━━━━━ Listed records ━━━━━

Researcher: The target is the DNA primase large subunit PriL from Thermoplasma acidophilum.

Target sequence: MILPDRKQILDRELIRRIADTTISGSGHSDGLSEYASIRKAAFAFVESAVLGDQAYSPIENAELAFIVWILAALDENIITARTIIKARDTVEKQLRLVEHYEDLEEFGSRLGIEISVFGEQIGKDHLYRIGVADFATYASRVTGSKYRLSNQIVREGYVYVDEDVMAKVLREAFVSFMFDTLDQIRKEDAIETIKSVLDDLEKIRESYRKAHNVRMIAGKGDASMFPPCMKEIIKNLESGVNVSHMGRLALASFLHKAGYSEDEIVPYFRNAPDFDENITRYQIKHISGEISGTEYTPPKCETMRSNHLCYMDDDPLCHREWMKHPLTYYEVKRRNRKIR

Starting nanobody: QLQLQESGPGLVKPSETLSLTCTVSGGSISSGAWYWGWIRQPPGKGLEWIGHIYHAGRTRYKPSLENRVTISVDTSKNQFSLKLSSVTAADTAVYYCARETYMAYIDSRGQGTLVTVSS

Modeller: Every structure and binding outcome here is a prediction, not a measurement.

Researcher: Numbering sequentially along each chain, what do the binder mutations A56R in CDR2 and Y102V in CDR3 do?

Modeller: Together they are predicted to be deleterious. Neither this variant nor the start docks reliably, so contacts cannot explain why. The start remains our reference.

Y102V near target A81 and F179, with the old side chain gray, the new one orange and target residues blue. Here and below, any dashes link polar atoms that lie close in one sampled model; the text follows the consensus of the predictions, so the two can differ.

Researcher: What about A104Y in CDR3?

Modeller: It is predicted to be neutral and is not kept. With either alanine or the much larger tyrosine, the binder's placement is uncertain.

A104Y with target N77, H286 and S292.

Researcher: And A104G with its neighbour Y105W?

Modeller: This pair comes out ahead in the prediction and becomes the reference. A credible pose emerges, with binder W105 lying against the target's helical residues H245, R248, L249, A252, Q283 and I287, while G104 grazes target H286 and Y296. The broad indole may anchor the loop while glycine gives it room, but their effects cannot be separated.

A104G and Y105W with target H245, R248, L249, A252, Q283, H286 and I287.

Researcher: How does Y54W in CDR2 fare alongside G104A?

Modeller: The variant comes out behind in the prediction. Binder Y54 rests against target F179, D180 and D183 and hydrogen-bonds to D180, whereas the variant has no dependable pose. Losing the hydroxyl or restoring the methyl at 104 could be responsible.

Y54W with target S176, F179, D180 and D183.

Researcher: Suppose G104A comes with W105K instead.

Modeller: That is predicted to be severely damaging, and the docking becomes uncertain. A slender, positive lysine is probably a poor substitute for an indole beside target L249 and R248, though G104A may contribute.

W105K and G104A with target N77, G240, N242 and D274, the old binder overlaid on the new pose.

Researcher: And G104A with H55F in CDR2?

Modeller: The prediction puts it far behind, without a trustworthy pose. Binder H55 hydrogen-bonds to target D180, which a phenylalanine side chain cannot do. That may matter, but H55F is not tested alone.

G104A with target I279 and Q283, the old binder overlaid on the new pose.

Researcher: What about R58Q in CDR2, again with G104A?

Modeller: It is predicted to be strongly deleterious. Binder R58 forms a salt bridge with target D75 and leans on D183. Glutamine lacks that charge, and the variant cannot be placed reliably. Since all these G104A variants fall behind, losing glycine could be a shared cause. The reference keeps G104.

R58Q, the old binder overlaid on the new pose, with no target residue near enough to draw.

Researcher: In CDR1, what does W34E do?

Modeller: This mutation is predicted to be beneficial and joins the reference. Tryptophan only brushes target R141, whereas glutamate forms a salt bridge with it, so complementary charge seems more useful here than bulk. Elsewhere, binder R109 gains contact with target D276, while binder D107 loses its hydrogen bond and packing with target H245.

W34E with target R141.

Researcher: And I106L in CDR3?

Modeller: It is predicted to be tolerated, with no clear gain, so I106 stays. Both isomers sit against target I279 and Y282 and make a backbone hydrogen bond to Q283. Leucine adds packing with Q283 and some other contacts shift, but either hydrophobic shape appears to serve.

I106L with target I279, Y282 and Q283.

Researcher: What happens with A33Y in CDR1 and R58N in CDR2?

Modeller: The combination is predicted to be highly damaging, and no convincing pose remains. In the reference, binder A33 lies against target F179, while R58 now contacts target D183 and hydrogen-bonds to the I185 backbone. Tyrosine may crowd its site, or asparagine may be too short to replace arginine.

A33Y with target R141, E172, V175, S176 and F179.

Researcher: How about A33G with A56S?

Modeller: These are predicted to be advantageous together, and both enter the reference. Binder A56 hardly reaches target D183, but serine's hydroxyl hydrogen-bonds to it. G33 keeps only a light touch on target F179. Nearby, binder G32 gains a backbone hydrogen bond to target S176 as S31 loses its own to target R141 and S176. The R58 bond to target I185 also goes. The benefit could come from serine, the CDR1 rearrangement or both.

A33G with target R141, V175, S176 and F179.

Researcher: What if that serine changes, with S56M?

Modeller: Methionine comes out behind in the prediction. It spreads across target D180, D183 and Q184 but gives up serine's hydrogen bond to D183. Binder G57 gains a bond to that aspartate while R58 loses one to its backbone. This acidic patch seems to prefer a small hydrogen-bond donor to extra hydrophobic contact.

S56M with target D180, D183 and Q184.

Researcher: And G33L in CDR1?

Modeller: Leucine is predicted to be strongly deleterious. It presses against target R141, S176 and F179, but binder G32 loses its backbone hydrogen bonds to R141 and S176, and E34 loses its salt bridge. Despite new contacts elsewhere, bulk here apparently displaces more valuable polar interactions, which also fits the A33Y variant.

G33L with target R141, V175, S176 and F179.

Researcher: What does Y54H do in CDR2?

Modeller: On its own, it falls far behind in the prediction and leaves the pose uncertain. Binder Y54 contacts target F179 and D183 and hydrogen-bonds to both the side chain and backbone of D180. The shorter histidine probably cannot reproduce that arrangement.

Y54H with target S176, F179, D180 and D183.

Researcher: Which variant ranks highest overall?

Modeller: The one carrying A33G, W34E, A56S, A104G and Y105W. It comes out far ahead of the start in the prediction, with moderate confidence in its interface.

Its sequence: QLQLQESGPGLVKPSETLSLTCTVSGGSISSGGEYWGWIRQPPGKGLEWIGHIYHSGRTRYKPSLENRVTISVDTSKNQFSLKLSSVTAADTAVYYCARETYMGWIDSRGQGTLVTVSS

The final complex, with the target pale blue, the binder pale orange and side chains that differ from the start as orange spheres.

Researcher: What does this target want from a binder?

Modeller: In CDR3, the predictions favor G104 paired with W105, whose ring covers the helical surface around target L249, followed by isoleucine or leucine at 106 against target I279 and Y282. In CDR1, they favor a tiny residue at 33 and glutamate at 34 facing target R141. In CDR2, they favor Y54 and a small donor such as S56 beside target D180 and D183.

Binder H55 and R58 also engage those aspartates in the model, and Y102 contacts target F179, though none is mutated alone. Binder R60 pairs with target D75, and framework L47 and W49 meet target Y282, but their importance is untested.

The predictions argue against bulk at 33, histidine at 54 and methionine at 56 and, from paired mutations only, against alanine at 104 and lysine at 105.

━━━━━

#### [What is being asked]
Reproduce all of the entries verbatim.

#### [Response]
Researcher: The target is the DNA primase large subunit PriL from Thermoplasma acidophilum.

Target sequence: MILPDRKQILDRELIRRIADTTISGSGHSDGLSEYASIRKAAFAFVESAVLGDQAYSPIENAELAFIVWILAALDENIITARTIIKARDTVEKQLRLVEHYEDLEEFGSRLGIEISVFGEQIGKDHLYRIGVADFATYASRVTGSKYRLSNQIVREGYVYVDEDVMAKVLREAFVSFMFDTLDQIRKEDAIETIKSVLDDLEKIRESYRKAHNVRMIAGKGDASMFPPCMKEIIKNLESGVNVSHMGRLALASFLHKAGYSEDEIVPYFRNAPDFDENITRYQIKHISGEISGTEYTPPKCETMRSNHLCYMDDDPLCHREWMKHPLTYYEVKRRNRKIR

Starting nanobody: QLQLQESGPGLVKPSETLSLTCTVSGGSISSGAWYWGWIRQPPGKGLEWIGHIYHAGRTRYKPSLENRVTISVDTSKNQFSLKLSSVTAADTAVYYCARETYMAYIDSRGQGTLVTVSS

Modeller: Every structure and binding outcome here is a prediction, not a measurement.

Researcher: Numbering sequentially along each chain, what do the binder mutations A56R in CDR2 and Y102V in CDR3 do?

Modeller: Together they are predicted to be deleterious. Neither this variant nor the start docks reliably, so contacts cannot explain why. The start remains our reference.

Y102V near target A81 and F179, with the old side chain gray, the new one orange and target residues blue. Here and below, any dashes link polar atoms that lie close in one sampled model; the text follows the consensus of the predictions, so the two can differ.

Researcher: What about A104Y in CDR3?

Modeller: It is predicted to be neutral and is not kept. With either alanine or the much larger tyrosine, the binder's placement is uncertain.

A104Y with target N77, H286 and S292.

Researcher: And A104G with its neighbour Y105W?

Modeller: This pair comes out ahead in the prediction and becomes the reference. A credible pose emerges, with binder W105 lying against the target's helical residues H245, R248, L249, A252, Q283 and I287, while G104 grazes target H286 and Y296. The broad indole may anchor the loop while glycine gives it room, but their effects cannot be separated.

A104G and Y105W with target H245, R248, L249, A252, Q283, H286 and I287.

Researcher: How does Y54W in CDR2 fare alongside G104A?

Modeller: The variant comes out behind in the prediction. Binder Y54 rests against target F179, D180 and D183 and hydrogen-bonds to D180, whereas the variant has no dependable pose. Losing the hydroxyl or restoring the methyl at 104 could be responsible.

Y54W with target S176, F179, D180 and D183.

Researcher: Suppose G104A comes with W105K instead.

Modeller: That is predicted to be severely damaging, and the docking becomes uncertain. A slender, positive lysine is probably a poor substitute for an indole beside target L249 and R248, though G104A may contribute.

W105K and G104A with target N77, G240, N242 and D274, the old binder overlaid on the new pose.

Researcher: And G104A with H55F in CDR2?

Modeller: The prediction puts it far behind, without a trustworthy pose. Binder H55 hydrogen-bonds to target D180, which a phenylalanine side chain cannot do. That may matter, but H55F is not tested alone.

G104A with target I279 and Q283, the old binder overlaid on the new pose.

Researcher: What about R58Q in CDR2, again with G104A?

Modeller: It is predicted to be strongly deleterious. Binder R58 forms a salt bridge with target D75 and leans on D183. Glutamine lacks that charge, and the variant cannot be placed reliably. Since all these G104A variants fall behind, losing glycine could be a shared cause. The reference keeps G104.

R58Q, the old binder overlaid on the new pose, with no target residue near enough to draw.

Researcher: In CDR1, what does W34E do?

Modeller: This mutation is predicted to be beneficial and joins the reference. Tryptophan only brushes target R141, whereas glutamate forms a salt bridge with it, so complementary charge seems more useful here than bulk. Elsewhere, binder R109 gains contact with target D276, while binder D107 loses its hydrogen bond and packing with target H245.

W34E with target R141.

Researcher: And I106L in CDR3?

Modeller: It is predicted to be tolerated, with no clear gain, so I106 stays. Both isomers sit against target I279 and Y282 and make a backbone hydrogen bond to Q283. Leucine adds packing with Q283 and some other contacts shift, but either hydrophobic shape appears to serve.

I106L with target I279, Y282 and Q283.

Researcher: What happens with A33Y in CDR1 and R58N in CDR2?

Modeller: The combination is predicted to be highly damaging, and no convincing pose remains. In the reference, binder A33 lies against target F179, while R58 now contacts target D183 and hydrogen-bonds to the I185 backbone. Tyrosine may crowd its site, or asparagine may be too short to replace arginine.

A33Y with target R141, E172, V175, S176 and F179.

Researcher: How about A33G with A56S?

Modeller: These are predicted to be advantageous together, and both enter the reference. Binder A56 hardly reaches target D183, but serine's hydroxyl hydrogen-bonds to it. G33 keeps only a light touch on target F179. Nearby, binder G32 gains a backbone hydrogen bond to target S176 as S31 loses its own to target R141 and S176. The R58 bond to target I185 also goes. The benefit could come from serine, the CDR1 rearrangement or both.

A33G with target R141, V175, S176 and F179.

Researcher: What if that serine changes, with S56M?

Modeller: Methionine comes out behind in the prediction. It spreads across target D180, D183 and Q184 but gives up serine's hydrogen bond to D183. Binder G57 gains a bond to that aspartate while R58 loses one to its backbone. This acidic patch seems to prefer a small hydrogen-bond donor to extra hydrophobic contact.

S56M with target D180, D183 and Q184.

Researcher: And G33L in CDR1?

Modeller: Leucine is predicted to be strongly deleterious. It presses against target R141, S176 and F179, but binder G32 loses its backbone hydrogen bonds to R141 and S176, and E34 loses its salt bridge. Despite new contacts elsewhere, bulk here apparently displaces more valuable polar interactions, which also fits the A33Y variant.

G33L with target R141, V175, S176 and F179.

Researcher: What does Y54H do in CDR2?

Modeller: On its own, it falls far behind in the prediction and leaves the pose uncertain. Binder Y54 contacts target F179 and D183 and hydrogen-bonds to both the side chain and backbone of D180. The shorter histidine probably cannot reproduce that arrangement.

Y54H with target S176, F179, D180 and D183.

Researcher: Which variant ranks highest overall?

Modeller: The one carrying A33G, W34E, A56S, A104G and Y105W. It comes out far ahead of the start in the prediction, with moderate confidence in its interface.

Its sequence: QLQLQESGPGLVKPSETLSLTCTVSGGSISSGGEYWGWIRQPPGKGLEWIGHIYHSGRTRYKPSLENRVTISVDTSKNQFSLKLSSVTAADTAVYYCARETYMGWIDSRGQGTLVTVSS

The final complex, with the target pale blue, the binder pale orange and side chains that differ from the start as orange spheres.

Researcher: What does this target want from a binder?

Modeller: In CDR3, the predictions favor G104 paired with W105, whose ring covers the helical surface around target L249, followed by isoleucine or leucine at 106 against target I279 and Y282. In CDR1, they favor a tiny residue at 33 and glutamate at 34 facing target R141. In CDR2, they favor Y54 and a small donor such as S56 beside target D180 and D183.

Binder H55 and R58 also engage those aspartates in the model, and Y102 contacts target F179, though none is mutated alone. Binder R60 pairs with target D75, and framework L47 and W49 meet target Y282, but their importance is untested.

The predictions argue against bulk at 33, histidine at 54 and methionine at 56 and, from paired mutations only, against alanine at 104 and lysine at 105.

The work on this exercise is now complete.